In dem Urteil vom 19. November 1955 VI ZR 134/54 (a.a.O.) hat der erkennende Senat bereits entschieden, daß der Anspruch auf Ersatz von Mehraufwendungen ähnlicher nicht Art wie hier auf den Versicherungsträger übergeht, der einer nicht mehr berufstätigen Ehefrau ein Ruhegeld nach § 46 Ziff. 1 AVG zahlt; der Forderungsübergang ist verneint worden, weil das Ruhegeld nur einen Ausgleich für die abstrakte Minderung der Berufsfähigkeit darstellt und es daher an der Gleichartigkeit der Ansprüche fehlt. Im vorliegenden Falle gilt das gleiche. Auch hier ist der Anspruch auf Ersatz der Mehraufwendungen nicht auf den Träger der Sozialversicherung übergegangen, sondern bei dem Verletzten geblieben.
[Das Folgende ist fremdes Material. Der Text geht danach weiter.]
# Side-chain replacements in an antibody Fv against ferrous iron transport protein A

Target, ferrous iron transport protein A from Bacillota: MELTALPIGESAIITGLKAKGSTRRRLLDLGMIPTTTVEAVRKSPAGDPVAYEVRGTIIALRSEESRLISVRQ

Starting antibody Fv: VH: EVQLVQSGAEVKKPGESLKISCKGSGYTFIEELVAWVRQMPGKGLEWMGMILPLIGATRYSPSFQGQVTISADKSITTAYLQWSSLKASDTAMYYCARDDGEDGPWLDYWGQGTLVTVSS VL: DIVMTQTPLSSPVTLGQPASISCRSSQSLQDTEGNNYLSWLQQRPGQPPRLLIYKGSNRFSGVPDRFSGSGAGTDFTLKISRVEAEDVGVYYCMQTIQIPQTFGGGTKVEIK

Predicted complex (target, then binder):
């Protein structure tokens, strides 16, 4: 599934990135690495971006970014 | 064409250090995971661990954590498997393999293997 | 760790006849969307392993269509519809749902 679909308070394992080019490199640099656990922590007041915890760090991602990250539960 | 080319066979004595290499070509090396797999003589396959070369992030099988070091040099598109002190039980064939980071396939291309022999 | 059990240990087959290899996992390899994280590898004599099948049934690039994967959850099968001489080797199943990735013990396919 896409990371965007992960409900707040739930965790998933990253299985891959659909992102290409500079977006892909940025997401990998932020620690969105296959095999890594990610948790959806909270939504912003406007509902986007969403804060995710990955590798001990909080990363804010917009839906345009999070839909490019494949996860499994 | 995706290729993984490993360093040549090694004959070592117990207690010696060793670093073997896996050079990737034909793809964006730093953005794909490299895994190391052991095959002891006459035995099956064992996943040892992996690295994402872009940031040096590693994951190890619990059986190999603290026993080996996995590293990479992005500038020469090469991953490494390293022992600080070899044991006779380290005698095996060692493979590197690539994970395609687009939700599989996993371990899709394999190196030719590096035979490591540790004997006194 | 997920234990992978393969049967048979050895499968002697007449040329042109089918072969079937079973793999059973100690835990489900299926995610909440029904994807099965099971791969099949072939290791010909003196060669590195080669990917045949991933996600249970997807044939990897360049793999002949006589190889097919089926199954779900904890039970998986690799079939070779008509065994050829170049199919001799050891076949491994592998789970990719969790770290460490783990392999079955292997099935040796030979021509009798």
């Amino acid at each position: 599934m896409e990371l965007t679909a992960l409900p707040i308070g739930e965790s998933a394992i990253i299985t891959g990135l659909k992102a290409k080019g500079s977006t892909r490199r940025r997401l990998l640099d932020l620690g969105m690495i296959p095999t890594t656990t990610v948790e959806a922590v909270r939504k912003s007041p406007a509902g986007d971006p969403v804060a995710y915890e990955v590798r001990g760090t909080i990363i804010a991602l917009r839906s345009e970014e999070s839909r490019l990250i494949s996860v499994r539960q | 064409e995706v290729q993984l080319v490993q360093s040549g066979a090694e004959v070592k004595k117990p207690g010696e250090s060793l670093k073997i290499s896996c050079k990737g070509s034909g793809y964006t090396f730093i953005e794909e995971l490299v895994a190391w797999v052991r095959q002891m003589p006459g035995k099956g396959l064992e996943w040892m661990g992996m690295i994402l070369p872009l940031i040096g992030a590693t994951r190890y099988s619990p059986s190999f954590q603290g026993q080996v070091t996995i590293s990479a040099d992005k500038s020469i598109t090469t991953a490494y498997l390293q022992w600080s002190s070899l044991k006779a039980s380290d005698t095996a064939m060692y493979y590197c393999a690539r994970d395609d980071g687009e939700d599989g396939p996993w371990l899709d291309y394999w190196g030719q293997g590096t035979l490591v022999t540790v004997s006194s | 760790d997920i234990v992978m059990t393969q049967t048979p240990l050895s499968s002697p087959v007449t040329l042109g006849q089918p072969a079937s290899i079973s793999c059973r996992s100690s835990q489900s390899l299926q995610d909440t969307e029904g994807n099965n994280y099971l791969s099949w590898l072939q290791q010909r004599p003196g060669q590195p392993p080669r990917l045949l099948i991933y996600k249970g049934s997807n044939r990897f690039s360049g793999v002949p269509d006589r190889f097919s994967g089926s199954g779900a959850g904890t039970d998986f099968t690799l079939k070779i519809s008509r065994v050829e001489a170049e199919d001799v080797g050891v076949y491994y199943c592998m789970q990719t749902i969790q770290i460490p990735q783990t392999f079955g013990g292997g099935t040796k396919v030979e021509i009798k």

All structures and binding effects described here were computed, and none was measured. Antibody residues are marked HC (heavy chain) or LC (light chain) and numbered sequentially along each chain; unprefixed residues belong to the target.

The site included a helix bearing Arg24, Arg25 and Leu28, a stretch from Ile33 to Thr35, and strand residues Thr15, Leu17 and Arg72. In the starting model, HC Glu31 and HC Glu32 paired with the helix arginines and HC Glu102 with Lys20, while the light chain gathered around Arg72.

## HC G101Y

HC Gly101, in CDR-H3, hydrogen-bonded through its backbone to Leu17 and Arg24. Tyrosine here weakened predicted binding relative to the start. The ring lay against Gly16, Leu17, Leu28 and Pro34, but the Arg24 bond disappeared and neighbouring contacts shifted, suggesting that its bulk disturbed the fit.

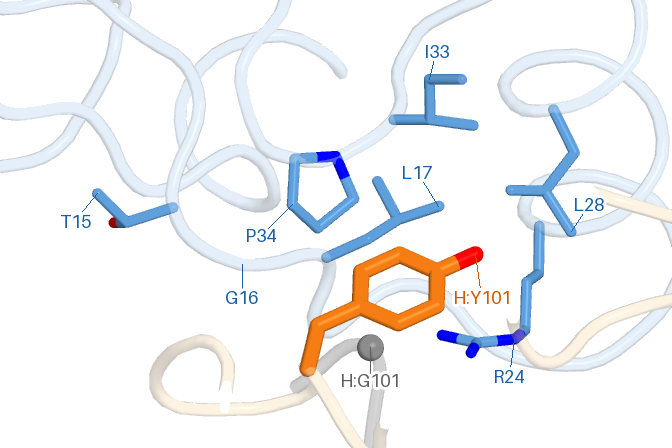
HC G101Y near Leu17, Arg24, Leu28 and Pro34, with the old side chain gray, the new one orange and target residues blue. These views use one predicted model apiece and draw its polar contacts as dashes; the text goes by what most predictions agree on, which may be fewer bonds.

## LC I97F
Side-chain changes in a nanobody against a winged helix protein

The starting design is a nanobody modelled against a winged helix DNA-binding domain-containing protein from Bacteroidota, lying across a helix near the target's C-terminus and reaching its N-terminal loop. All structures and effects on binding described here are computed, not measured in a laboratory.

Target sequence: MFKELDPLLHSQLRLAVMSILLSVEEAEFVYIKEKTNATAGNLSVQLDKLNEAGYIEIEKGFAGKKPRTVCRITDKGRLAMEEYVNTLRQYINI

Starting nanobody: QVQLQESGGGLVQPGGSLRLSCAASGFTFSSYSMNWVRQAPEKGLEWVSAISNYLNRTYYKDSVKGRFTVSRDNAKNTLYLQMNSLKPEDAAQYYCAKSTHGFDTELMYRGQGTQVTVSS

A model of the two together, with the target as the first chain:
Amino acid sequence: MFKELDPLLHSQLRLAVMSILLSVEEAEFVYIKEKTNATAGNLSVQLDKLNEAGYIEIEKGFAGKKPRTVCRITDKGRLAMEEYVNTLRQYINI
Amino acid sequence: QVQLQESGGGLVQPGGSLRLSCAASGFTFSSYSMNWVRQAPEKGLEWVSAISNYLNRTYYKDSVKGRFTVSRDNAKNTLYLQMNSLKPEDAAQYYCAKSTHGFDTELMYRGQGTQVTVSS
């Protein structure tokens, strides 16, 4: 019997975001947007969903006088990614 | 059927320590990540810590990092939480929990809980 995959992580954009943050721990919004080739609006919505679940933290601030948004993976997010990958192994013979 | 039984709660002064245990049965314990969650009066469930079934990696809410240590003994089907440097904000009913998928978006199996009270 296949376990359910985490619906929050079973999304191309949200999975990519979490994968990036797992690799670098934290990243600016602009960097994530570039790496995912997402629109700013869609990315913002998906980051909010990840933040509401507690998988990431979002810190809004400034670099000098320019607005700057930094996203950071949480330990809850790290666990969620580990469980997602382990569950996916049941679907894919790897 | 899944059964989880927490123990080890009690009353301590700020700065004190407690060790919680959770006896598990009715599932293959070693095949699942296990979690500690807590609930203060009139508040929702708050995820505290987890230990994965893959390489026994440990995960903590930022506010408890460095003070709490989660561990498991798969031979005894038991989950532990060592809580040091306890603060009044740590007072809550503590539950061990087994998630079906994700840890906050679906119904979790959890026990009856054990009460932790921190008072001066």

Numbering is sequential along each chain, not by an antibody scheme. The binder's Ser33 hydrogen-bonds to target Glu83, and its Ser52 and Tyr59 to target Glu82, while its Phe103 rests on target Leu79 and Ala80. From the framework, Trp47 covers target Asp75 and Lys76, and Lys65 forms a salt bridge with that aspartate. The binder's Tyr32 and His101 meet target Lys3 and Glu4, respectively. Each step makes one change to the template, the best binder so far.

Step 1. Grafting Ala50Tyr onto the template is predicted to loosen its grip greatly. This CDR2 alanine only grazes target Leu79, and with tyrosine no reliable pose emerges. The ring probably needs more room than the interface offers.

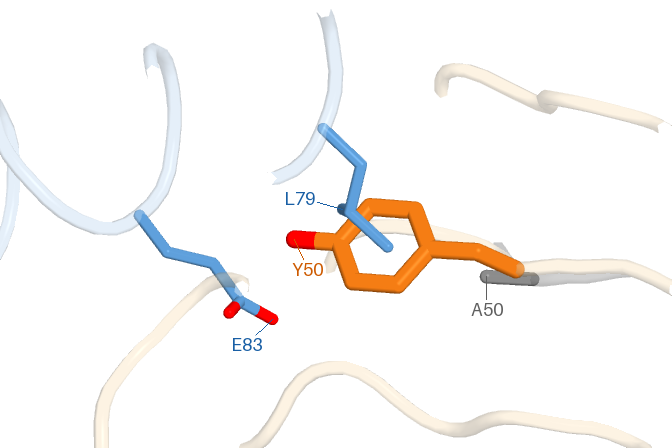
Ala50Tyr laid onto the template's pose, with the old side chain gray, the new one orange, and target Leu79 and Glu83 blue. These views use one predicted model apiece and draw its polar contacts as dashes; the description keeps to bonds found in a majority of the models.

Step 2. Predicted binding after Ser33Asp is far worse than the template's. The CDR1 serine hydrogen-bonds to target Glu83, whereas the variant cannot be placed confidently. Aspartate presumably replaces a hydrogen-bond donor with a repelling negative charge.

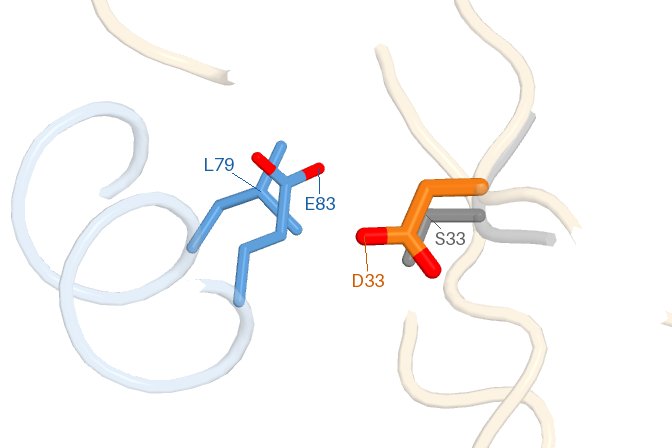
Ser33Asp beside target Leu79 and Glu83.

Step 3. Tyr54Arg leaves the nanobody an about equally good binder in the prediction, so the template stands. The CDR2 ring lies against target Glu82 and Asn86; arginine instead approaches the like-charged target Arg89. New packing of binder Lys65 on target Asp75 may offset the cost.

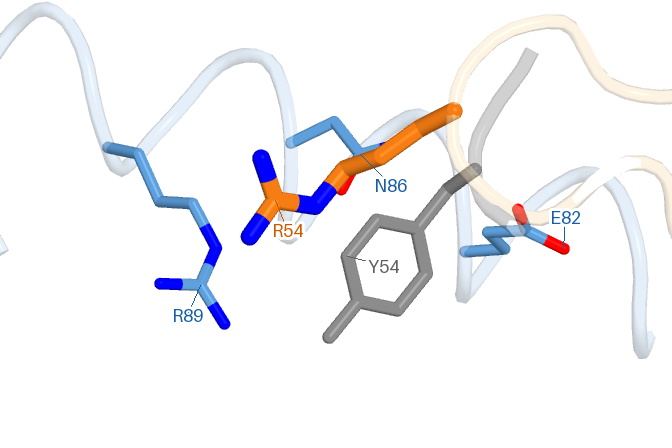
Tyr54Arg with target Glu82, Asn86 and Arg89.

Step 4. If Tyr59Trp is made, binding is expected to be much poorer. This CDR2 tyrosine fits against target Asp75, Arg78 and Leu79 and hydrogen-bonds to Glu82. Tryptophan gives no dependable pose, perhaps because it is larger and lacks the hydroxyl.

Daß Scheuer den Anspruch auf Ersatz seiner Mehraufwendungen an die Klägerin rechtswirksam abgetreten habe, hat das Berufungsgericht in Würdigung der vorgelegten Abtretungserklärung rechtsirrtumsfrei verneint. Angriffe gegen die Beurteilung werden von der Revision auch nicht erhoben.
Die Revisionen beider Parteien müssen hiernach als unbegründet zurückgewiesen werden.